How Do I Qualify to Save Money?
Like anything with the IRS, there are rules you need to follow to qualify:
- You must have less than 100 employees in the previous year
- Employees must’ve been paid at least $5,000
- You cannot have had any other retirement plan in place in the prior 3 years
How Much Money Can I Save?
You can save anywhere from $500 to $5,000 per year, for up to 3 years. But it depends on the number of qualified employees you have. A qualified employee is somebody that makes over $5,000 a year, but less than $135,000 in 2022 ($150,000 in 2023). In other words, if you pay your employees too much or too little, they don’t help you qualify for the credit.
Automatic Enrollment Credit
You may also qualify for the Automatic Enrollment Credit.
When you set up your retirement plan and qualify for Retirement Plan Start-Up Tax Credit, if you add an auto-enrollment feature to your plan, you can receive up to an additional $500 tax credit per year, up to three years ($1,500 in savings.)
Keep in mind, you don’t qualify for either the Retirement Plan Start-up Tax Credit or Auto Enrollment Credit if you are the only employee of your company. In other words, you must be employing others to qualify.
Converting to a Roth IRA
Based on your income in 2022, you may want to consider converting your 401(k) or Traditional IRA to a Roth IRA.
A quick recap on how Traditional IRAs, 401(k)s, and Roth IRAs. With Traditional IRAs and 401(k)s you get a deduction when you put the money in the retirement plan but only pay tax on it (plus the growth) when you take it out.
Roth IRAs you don’t get a deduction when you put the money in, but you pay no tax on it or the growth when you take it out. Here’s a simple chart:
|Type of Retirement plan
|Deduction or Not
|When you pay tax
|Traditional IRA / 401(k)
|Deduction when you contribute
|Pay tax when you take money out
|No deduction when you contribute
|No tax when you take money out
The first thing you should know is that when you convert your Traditional IRA or 401(k) to a Roth IRA you pay tax on the entire conversion. So, before converting anything into a Roth IRA you need to weigh the pros and cons.

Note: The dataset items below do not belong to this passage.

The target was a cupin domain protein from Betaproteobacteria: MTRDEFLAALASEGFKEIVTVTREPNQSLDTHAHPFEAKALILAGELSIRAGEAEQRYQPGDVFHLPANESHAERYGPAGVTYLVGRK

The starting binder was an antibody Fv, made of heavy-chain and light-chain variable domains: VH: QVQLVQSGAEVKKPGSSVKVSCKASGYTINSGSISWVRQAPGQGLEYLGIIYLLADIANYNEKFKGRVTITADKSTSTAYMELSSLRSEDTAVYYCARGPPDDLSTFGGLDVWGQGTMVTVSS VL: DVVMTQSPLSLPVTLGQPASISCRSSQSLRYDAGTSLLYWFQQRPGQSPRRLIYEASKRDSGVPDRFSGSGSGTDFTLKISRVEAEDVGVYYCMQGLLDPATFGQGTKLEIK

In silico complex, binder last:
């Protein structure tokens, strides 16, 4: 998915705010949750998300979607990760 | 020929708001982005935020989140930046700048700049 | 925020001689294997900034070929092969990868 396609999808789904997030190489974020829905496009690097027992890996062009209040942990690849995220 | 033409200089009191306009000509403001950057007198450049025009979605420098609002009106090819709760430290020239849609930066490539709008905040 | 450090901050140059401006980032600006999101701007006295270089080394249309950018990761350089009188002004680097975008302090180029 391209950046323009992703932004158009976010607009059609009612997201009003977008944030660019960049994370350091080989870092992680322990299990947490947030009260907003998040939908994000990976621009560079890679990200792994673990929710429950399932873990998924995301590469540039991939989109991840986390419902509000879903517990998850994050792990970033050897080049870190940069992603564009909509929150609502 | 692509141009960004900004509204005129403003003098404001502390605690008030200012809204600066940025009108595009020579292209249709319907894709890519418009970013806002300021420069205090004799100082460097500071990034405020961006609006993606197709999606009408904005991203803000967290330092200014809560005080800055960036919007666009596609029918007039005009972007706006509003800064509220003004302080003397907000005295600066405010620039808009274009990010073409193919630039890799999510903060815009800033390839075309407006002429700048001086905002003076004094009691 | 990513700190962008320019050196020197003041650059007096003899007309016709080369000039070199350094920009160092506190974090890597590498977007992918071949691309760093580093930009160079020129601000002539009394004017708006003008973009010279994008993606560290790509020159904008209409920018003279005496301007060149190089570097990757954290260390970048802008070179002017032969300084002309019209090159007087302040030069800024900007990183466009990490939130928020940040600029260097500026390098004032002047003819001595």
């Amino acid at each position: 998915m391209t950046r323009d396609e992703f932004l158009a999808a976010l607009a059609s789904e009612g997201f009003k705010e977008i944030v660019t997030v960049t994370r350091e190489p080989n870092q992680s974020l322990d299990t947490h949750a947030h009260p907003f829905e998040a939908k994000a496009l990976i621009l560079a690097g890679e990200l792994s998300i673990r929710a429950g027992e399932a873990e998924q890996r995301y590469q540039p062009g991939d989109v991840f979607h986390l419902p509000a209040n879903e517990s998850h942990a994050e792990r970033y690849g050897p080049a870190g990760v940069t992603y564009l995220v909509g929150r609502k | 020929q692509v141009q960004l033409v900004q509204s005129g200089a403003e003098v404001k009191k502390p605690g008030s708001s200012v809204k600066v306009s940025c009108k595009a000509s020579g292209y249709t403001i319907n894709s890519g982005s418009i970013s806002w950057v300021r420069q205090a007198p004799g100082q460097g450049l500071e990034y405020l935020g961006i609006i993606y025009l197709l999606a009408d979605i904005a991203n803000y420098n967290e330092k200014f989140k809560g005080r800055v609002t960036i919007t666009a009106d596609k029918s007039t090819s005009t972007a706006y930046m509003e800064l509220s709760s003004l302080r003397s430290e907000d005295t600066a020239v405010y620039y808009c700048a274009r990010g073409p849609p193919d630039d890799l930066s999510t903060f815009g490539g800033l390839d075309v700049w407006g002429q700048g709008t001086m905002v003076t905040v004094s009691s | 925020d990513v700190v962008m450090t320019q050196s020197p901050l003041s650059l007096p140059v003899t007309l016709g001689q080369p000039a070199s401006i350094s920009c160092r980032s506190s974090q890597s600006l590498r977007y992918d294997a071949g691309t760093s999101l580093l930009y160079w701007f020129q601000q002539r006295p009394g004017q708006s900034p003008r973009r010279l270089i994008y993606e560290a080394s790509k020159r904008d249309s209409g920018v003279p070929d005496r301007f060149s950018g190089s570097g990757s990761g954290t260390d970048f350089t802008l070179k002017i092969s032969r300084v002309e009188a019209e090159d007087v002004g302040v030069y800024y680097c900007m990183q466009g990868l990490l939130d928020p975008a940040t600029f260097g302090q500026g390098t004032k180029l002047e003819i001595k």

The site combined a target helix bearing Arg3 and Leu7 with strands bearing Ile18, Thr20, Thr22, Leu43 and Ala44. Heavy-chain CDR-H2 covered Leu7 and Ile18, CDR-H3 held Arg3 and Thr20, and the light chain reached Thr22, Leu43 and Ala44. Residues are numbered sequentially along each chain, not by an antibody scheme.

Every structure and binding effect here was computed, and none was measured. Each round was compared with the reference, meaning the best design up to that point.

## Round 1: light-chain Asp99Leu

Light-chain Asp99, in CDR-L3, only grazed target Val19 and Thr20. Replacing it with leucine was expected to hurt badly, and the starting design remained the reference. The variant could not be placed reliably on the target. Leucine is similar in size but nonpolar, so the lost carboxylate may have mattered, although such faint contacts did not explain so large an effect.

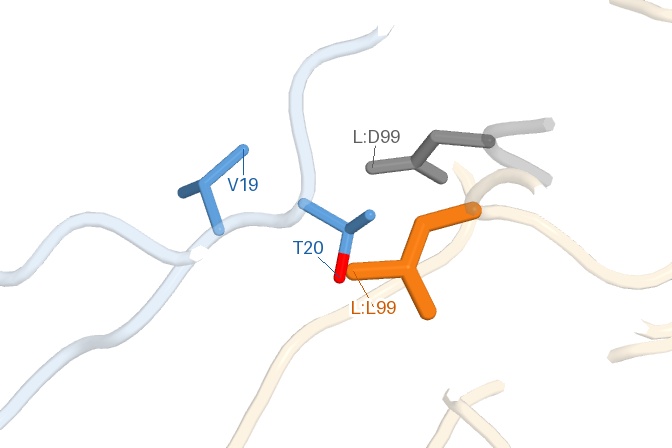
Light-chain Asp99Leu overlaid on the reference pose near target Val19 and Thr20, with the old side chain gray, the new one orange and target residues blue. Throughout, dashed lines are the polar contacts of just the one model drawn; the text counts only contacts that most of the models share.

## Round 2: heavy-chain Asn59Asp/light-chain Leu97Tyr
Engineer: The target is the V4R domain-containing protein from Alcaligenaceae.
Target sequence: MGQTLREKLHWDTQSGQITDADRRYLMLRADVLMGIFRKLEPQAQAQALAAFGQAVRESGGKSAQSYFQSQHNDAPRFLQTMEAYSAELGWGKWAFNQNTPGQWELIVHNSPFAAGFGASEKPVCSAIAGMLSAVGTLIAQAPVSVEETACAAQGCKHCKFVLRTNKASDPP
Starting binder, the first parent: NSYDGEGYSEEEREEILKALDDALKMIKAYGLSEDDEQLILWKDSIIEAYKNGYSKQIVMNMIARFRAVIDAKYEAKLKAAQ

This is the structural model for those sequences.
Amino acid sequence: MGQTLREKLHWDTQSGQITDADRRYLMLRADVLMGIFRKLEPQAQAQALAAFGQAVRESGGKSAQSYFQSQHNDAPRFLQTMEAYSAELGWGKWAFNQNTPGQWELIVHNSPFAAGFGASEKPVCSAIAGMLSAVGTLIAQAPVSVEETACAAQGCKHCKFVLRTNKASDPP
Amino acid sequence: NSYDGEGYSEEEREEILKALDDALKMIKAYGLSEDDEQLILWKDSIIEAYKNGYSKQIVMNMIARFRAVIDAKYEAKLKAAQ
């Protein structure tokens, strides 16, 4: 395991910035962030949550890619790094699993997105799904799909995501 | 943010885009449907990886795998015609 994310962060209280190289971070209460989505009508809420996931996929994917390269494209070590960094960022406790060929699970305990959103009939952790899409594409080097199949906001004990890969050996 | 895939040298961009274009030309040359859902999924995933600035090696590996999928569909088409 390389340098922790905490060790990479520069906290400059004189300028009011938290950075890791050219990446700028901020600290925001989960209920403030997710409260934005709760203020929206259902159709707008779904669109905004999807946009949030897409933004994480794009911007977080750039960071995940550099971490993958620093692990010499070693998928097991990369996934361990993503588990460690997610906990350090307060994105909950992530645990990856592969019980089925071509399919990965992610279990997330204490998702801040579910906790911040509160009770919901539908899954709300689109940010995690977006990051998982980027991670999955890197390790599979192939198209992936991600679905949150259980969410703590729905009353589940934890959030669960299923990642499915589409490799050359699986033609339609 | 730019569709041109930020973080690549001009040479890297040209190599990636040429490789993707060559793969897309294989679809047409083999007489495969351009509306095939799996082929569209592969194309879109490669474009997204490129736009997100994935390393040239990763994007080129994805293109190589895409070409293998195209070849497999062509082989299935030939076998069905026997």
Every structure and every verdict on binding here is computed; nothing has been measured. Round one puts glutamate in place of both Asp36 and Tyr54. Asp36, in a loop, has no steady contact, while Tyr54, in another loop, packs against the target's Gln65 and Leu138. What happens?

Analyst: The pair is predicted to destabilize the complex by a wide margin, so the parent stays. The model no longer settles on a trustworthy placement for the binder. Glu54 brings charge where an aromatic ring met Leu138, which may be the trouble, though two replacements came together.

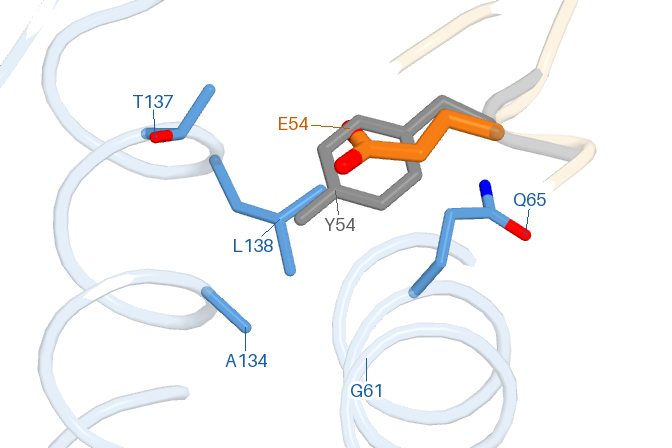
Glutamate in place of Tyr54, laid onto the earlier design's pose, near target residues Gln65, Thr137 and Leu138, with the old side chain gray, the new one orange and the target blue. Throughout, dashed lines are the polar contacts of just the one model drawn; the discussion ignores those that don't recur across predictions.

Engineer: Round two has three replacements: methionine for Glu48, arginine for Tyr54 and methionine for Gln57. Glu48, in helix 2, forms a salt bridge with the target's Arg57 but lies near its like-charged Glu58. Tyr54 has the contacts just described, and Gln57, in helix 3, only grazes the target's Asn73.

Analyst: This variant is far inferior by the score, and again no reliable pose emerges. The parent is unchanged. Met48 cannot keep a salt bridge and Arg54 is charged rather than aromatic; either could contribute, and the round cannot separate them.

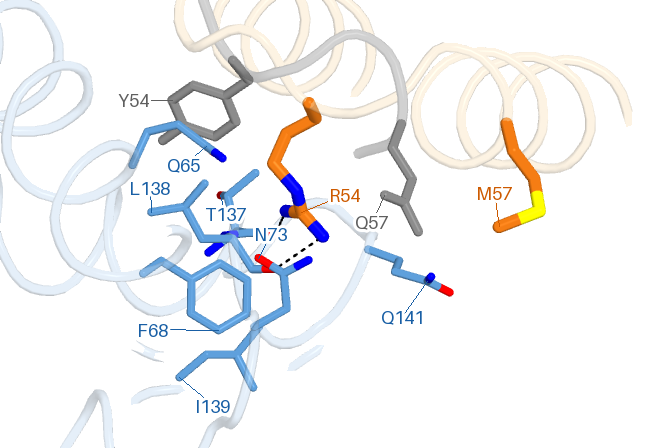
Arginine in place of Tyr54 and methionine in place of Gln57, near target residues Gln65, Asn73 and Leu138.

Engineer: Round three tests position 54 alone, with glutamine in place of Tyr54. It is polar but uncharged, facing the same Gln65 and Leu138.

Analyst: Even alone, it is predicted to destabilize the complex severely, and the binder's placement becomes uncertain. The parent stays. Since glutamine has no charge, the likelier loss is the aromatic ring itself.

Pros of Converting to a Roth IRA:
- There are no requirement minimum distributions (RMDs) requirements for Roth IRAs (an RMD is when the government makes you take money out of your retirement account when you’re older than 72)
- Current tax rates are lower, due to Trump’s Tax Reform from 2017 (they are sent to expire in 2024 & 2025.) So even though you are paying tax on the conversion now, it would potentially be at a lower tax rate than in the future
- Due to terrible stock market decline in 2022, your taxable conversion may be less now than in later years.
Cons of Converting to a Roth IRA:
- You will have to pay tax on any amount you convert to a Roth IRA.
- Once you’ve converted your money into a Roth IRA, you must wait 5 years after the conversion to access your money, penalty free.
- Converting your money into a Roth IRA may push you into a higher tax bracket.
Roth IRA conversions are very, very technical, so we advise you to talk to both your CPA and financial planner before making this conversion (in fact, make sure they both talk to each other first.)
Setting up retirement plans are a good money strategy for most business owners, since it forces you to save and avoid paying the IRS at the same time. As mentioned, if you haven’t set one up before, this may be a good time to start. If you have employees and are thinking of setting one up for the tax credits, make sure to reach out to a CPA or tax professional to make sure you qualify.